The line bearing "Scientist: And S82V, in the third helix?", together with all lines after it to the end of the material, should be repeated exactly; leave out everything else.
═════ DATA SHOWN
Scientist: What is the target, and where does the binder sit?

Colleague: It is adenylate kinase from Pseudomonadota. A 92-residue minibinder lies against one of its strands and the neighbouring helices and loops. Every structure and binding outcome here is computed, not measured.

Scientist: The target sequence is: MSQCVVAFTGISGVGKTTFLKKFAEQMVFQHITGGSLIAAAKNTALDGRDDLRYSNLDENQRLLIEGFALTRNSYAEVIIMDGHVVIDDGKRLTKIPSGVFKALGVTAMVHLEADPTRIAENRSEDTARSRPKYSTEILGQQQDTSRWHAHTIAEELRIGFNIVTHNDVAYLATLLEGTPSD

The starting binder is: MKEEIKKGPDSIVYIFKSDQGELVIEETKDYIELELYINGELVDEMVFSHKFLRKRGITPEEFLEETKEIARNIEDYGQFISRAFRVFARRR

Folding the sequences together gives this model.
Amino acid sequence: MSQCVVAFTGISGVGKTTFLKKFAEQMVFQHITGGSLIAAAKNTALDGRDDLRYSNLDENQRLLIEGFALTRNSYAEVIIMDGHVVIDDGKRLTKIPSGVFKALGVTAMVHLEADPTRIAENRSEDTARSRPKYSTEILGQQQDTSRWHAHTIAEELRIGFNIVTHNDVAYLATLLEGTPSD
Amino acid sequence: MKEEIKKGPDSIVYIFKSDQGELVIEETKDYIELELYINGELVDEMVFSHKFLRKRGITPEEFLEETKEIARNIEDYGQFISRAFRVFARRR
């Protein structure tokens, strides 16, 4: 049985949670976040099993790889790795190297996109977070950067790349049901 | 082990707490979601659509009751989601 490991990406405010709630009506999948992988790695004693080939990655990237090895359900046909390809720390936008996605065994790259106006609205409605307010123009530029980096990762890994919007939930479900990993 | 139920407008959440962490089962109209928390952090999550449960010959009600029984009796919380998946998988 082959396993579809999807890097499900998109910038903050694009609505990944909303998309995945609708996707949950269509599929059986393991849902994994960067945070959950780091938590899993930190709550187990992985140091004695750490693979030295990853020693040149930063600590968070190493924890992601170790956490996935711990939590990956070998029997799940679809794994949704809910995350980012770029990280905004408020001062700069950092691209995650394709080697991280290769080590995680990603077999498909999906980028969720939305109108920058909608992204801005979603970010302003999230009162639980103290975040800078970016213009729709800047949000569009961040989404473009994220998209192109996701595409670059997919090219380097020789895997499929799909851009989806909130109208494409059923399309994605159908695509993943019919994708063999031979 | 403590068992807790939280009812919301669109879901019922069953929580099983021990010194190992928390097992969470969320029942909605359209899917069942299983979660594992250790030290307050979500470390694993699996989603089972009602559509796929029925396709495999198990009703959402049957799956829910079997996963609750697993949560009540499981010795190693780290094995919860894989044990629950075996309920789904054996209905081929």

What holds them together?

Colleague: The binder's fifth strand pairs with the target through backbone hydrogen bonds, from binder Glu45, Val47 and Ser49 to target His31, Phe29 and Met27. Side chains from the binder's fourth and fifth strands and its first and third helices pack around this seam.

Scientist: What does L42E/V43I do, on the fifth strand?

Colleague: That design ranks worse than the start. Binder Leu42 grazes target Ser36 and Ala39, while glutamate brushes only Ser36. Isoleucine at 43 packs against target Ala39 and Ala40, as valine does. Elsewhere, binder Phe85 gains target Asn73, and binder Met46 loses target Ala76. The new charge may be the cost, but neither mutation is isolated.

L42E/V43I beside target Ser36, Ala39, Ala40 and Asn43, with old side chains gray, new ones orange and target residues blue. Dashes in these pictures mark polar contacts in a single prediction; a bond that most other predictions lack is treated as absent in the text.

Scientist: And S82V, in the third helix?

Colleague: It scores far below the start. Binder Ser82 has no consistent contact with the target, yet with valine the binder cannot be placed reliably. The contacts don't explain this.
══════════
▶ _OUTPUT BELOW_
Scientist: And S82V, in the third helix?

Colleague: It scores far below the start. Binder Ser82 has no consistent contact with the target, yet with valine the binder cannot be placed reliably. The contacts don't explain this.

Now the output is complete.